Task prompt: From the entries below, copy out all lines holding "while".
Entries shown Block Start
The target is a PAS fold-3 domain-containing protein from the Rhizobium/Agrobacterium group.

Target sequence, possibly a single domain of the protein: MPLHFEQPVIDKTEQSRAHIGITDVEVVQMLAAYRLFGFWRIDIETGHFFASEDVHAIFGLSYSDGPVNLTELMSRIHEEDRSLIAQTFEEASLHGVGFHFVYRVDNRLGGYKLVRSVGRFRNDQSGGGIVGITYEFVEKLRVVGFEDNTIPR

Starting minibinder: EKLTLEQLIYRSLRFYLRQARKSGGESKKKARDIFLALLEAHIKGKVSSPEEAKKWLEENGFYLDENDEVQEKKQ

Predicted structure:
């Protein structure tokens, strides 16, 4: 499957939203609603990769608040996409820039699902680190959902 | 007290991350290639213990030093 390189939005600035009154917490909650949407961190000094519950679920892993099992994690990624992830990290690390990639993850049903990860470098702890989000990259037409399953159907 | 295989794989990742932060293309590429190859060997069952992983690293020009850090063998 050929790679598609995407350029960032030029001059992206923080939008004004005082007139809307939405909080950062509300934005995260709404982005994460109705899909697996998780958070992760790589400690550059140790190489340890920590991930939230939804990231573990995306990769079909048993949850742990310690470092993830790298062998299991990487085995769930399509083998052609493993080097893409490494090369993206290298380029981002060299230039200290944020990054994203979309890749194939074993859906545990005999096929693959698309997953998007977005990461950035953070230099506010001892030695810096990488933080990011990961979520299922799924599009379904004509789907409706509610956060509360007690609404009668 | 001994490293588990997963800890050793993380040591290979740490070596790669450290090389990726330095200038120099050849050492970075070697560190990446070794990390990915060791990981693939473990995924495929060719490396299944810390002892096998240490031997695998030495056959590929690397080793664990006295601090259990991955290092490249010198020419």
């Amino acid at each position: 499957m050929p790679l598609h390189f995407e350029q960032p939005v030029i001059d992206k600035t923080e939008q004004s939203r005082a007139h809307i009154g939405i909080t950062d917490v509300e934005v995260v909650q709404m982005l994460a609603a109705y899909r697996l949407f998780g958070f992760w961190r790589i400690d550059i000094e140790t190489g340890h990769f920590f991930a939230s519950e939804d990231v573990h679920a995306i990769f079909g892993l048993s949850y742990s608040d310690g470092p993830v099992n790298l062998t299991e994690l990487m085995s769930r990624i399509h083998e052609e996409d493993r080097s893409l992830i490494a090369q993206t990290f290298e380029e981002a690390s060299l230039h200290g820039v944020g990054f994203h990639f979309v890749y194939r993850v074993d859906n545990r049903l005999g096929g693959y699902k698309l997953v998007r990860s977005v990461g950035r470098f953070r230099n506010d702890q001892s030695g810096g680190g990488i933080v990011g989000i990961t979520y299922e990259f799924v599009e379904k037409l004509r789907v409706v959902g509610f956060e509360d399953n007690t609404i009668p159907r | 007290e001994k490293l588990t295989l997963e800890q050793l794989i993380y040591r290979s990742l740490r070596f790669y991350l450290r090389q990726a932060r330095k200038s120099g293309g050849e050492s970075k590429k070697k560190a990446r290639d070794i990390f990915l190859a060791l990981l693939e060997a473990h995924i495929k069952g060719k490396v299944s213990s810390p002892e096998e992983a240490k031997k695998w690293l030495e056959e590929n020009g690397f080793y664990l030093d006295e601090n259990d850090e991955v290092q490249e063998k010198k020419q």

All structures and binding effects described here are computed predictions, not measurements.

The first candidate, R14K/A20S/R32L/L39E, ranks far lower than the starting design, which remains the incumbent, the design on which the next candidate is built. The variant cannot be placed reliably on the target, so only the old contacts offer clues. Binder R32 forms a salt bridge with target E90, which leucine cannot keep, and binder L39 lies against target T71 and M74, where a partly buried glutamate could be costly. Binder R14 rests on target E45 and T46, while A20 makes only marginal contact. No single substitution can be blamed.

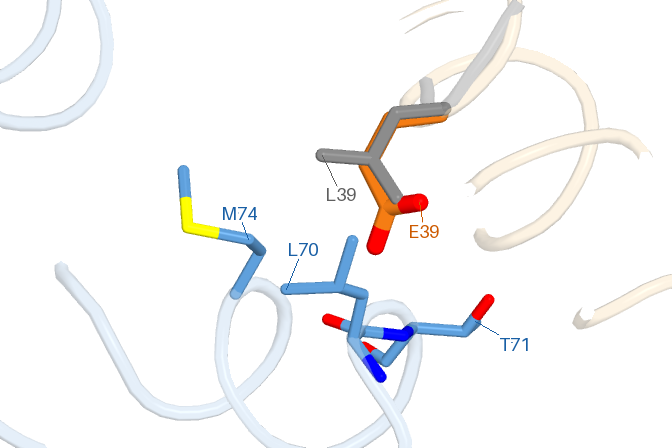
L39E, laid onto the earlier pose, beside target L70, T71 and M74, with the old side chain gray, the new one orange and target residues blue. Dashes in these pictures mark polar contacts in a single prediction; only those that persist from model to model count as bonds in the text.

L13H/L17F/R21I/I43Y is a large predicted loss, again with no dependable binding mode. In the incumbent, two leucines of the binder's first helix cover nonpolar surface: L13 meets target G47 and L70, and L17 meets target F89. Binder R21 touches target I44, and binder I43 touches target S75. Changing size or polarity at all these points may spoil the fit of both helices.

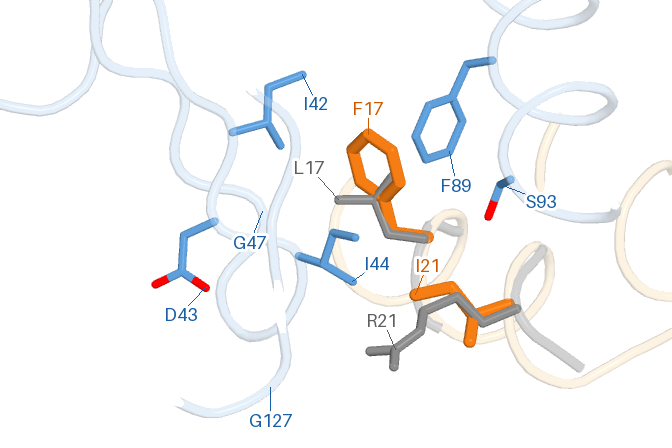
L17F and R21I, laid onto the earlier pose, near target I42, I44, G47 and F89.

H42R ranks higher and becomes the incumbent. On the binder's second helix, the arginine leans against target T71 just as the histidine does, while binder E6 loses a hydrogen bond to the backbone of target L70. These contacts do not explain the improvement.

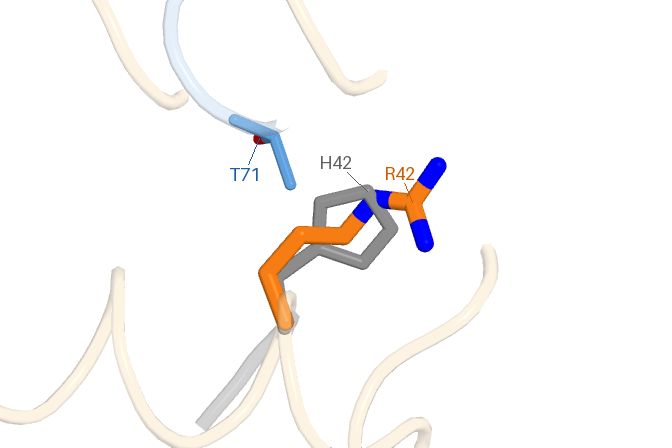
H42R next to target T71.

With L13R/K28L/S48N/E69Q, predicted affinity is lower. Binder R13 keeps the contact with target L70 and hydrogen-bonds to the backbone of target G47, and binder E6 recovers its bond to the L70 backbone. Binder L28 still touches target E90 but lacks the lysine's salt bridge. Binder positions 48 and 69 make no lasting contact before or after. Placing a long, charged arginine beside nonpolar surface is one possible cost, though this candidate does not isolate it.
Entries shown Block End
Response for this exercise:
The first candidate, R14K/A20S/R32L/L39E, ranks far lower than the starting design, which remains the incumbent, the design on which the next candidate is built. The variant cannot be placed reliably on the target, so only the old contacts offer clues. Binder R32 forms a salt bridge with target E90, which leucine cannot keep, and binder L39 lies against target T71 and M74, where a partly buried glutamate could be costly. Binder R14 rests on target E45 and T46, while A20 makes only marginal contact. No single substitution can be blamed.
H42R ranks higher and becomes the incumbent. On the binder's second helix, the arginine leans against target T71 just as the histidine does, while binder E6 loses a hydrogen bond to the backbone of target L70. These contacts do not explain the improvement.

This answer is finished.